INTERFERENZA SULLO SVILUPPO SOCIALE DEL BAMBINO:il bambino per le sue abitudini alimentari è limitato e/o a disagio nelle attività quotidiane (scolastica, sociale, sportiva);
IMPATTO NEGATIVO SULLA FAMIGLIA: tale disturbo può avere anche pesanti risvolti in famiglia: estenuanti discussioni a tavola e/o limitazioni nel mangiare fuori casa.
Se anche solo una di queste aree risulta impattata è opportuno chiedere supporto per una diagnosi attenta ed eventuali cure e assistenza da parte di specialisti del settore.
Non sempre! è importante tenere presente che una percentuale non trascurabile di bambini in età prescolare (2-5 anni di età), attraversa periodi in cui si accentua la “selettività alimentare” (inizia a restringere la gamma di cibi preferiti) e iniziano le “neofobie alimentari” (fobia verso alimenti nuovi). Questi comportamenti non sono dovuti a “capricci” o a “comportamenti schizzinosi” bensì ad un adattamento evolutivo (maturato in anni di selezione naturale) che preservava i bambini primitivi, i quali venivano facilmente a contatto con: piante velenose e/o cibi pericolosi già a partire dai primi spostamenti in autonomia (gattonare-camminare). Generalmente, questa fase termina entro il terzo anno di età, raramente dura fino ai 5 anni. Se questi problemi dovessero persistere oltre, per il benessere del bambino potrebbe essere comunque opportuno intraprendere un percorso supportati da un nutrizionista.

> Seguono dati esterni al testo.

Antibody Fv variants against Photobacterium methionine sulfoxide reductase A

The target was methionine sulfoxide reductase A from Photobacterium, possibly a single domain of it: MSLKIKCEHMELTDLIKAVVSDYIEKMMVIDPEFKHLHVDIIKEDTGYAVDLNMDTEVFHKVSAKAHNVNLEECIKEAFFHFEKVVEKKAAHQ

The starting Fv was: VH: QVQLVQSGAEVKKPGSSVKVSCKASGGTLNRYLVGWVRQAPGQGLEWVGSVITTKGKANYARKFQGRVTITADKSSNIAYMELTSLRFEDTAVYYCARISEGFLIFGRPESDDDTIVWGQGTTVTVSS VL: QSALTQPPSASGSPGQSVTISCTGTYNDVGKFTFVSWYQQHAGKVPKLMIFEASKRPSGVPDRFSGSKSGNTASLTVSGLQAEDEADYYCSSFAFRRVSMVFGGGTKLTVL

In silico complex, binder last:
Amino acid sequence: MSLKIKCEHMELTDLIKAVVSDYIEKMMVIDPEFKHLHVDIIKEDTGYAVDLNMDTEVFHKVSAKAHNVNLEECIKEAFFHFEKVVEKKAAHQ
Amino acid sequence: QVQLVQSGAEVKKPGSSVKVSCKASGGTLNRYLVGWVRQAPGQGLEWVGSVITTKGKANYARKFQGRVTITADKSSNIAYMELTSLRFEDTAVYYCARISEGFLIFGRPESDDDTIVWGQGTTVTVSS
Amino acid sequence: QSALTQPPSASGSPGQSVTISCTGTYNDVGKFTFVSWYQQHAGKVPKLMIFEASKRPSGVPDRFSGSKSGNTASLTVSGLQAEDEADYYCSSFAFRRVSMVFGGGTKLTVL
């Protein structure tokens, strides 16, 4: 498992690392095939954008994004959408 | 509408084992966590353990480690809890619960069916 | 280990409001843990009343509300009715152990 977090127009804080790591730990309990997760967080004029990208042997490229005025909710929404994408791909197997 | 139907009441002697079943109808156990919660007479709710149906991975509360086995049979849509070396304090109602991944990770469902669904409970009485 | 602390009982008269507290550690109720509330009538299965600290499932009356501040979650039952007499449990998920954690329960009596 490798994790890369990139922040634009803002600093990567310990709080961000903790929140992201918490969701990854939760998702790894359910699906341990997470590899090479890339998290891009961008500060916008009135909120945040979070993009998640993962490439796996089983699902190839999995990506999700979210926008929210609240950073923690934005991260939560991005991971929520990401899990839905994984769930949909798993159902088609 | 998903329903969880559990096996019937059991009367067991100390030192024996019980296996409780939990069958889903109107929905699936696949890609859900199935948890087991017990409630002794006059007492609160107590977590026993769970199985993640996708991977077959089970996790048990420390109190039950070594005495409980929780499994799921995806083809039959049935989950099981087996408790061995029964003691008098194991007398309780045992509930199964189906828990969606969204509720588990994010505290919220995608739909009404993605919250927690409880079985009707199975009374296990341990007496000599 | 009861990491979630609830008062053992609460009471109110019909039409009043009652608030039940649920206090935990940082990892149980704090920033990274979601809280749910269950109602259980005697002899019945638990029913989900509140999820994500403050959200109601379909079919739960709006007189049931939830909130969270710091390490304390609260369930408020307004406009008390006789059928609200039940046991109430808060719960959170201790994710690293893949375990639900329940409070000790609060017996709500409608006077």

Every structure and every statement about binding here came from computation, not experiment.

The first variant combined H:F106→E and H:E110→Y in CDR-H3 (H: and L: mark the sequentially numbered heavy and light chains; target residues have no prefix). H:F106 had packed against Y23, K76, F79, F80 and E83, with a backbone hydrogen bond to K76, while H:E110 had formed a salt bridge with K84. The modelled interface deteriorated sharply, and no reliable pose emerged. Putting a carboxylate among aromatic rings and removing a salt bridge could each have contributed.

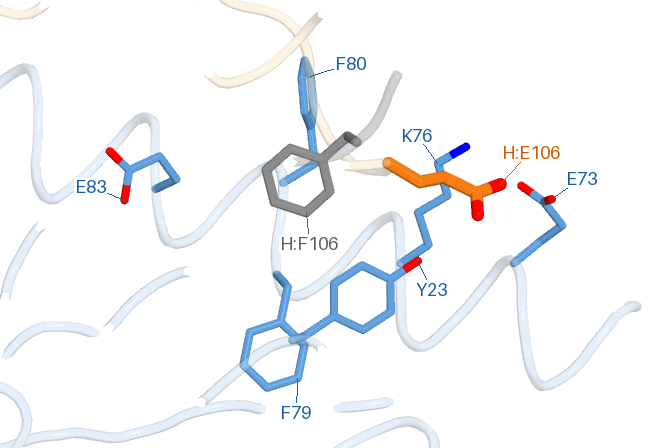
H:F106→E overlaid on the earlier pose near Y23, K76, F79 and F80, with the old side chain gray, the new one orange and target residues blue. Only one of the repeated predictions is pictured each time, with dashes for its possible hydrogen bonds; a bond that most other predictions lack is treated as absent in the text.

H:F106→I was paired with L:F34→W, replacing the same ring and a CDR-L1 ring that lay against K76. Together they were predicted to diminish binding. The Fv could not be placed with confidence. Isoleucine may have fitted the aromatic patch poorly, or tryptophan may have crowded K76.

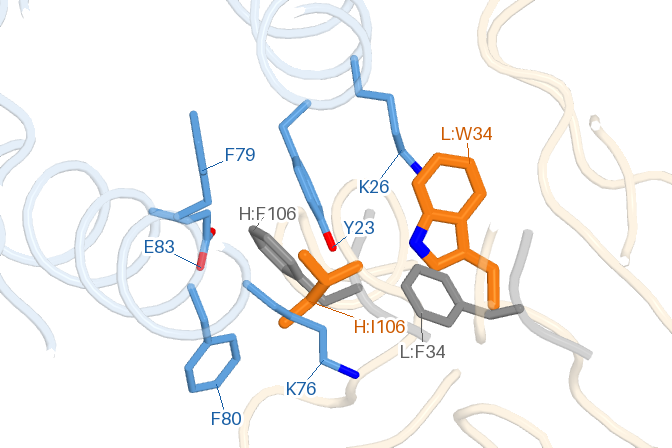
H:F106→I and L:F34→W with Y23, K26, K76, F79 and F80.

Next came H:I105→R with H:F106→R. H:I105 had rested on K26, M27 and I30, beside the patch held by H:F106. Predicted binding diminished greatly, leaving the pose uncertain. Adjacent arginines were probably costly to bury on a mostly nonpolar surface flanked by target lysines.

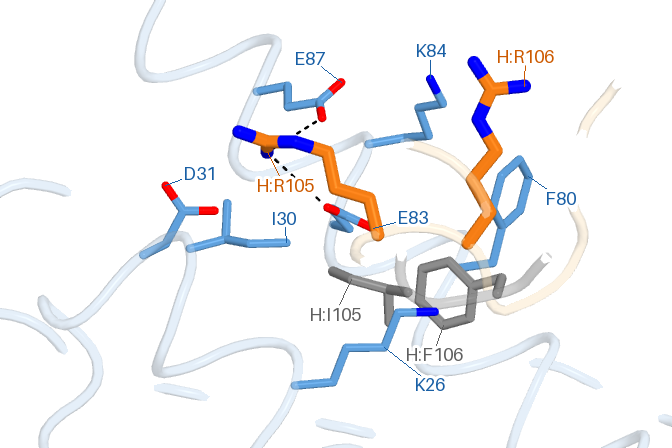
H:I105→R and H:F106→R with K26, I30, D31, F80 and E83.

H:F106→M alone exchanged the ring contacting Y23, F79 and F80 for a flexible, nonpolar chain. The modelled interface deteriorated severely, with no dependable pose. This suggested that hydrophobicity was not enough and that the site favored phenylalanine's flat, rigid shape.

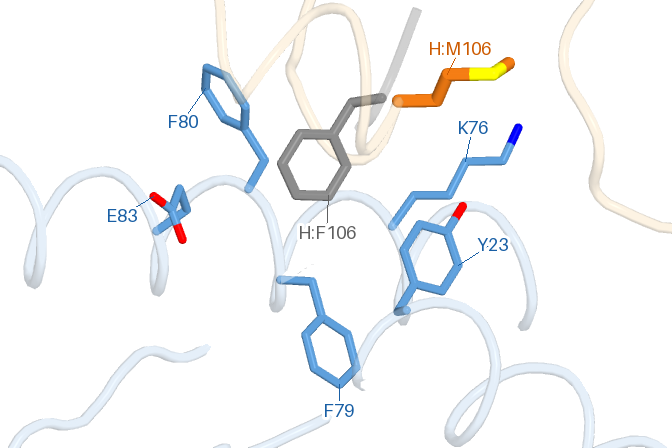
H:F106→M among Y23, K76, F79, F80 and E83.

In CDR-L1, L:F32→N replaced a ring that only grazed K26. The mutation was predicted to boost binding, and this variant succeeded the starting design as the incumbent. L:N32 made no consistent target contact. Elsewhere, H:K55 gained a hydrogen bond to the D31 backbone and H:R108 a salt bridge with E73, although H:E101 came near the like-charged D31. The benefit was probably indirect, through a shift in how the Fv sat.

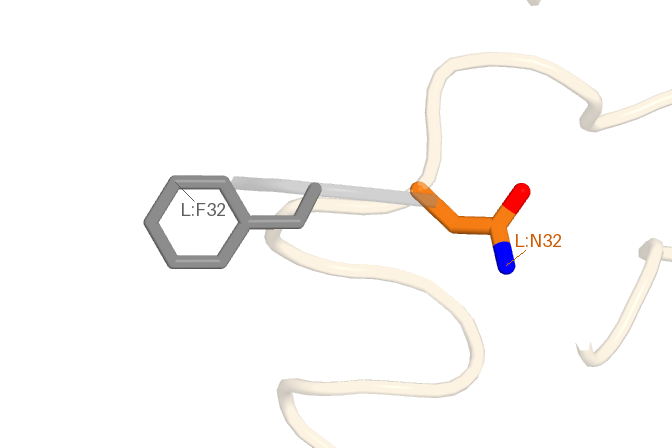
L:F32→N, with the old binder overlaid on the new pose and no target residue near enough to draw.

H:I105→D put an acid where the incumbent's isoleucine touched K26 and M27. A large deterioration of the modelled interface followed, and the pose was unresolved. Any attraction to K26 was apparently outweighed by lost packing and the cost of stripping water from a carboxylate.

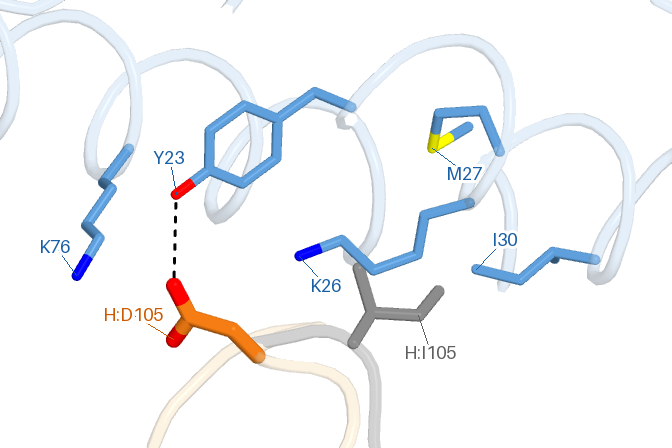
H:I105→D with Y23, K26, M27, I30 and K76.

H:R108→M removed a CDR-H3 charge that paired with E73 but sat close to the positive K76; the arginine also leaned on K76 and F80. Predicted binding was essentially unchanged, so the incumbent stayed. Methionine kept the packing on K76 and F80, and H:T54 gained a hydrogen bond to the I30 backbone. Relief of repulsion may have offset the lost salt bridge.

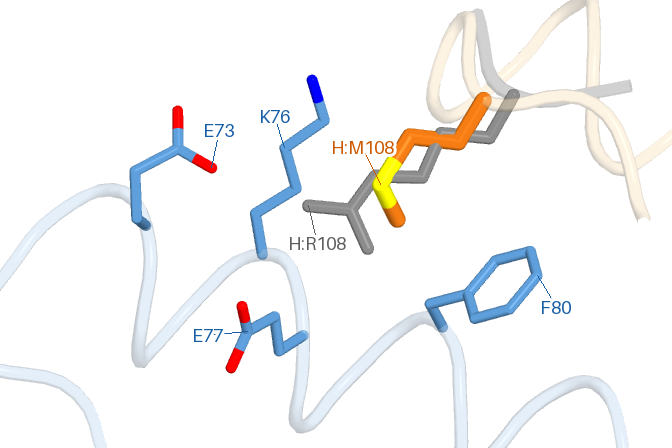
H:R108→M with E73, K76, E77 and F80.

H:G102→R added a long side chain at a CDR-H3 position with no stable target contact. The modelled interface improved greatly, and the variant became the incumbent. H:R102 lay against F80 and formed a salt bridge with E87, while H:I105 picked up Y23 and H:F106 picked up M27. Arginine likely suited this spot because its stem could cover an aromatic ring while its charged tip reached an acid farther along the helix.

Come tutti i DCA anche nell’Arfid esistono soggetti più predisposti, ma non è facile individuare un vero e proprio fattore scatenante su cui agire per impedirne l’insorgenza. In generale può essere utile cercare di far fare al bambino esperienza con gusti e sapori prima che intervenga la fase della selettività alimentare, non escludendo alcuna categoria di alimenti perché reputati gusti forti e/o amari (né dall’alimentazione materna in gravidanza e allattamento né durante lo svezzamento). Se un alimento viene rifiutato dal bambino, è importante non desistere e riproporre ciclicamente (almeno 10-15 volte), in diversi formati per dare al bimbo la possibilità di acquisire fiducia verso di esso. Il tutto cercando di mantenere sempre un ambiente sereno e senza imposizioni (nonostante le normali preoccupazioni che inconsciamente ci assalgono). è importante rispettare orari dei pasti, creando il più possibile una routine “positiva e prevedibile”, che dia al bambino sicurezza e lo aiuti a vivere questi momenti con tranquillità. Per non vivere questa fase con eccessive ansie/negatività può essere utile rivolgersi ad un nutrizionista che possa informarci e guidarci verso scelte genitoriali più consapevoli.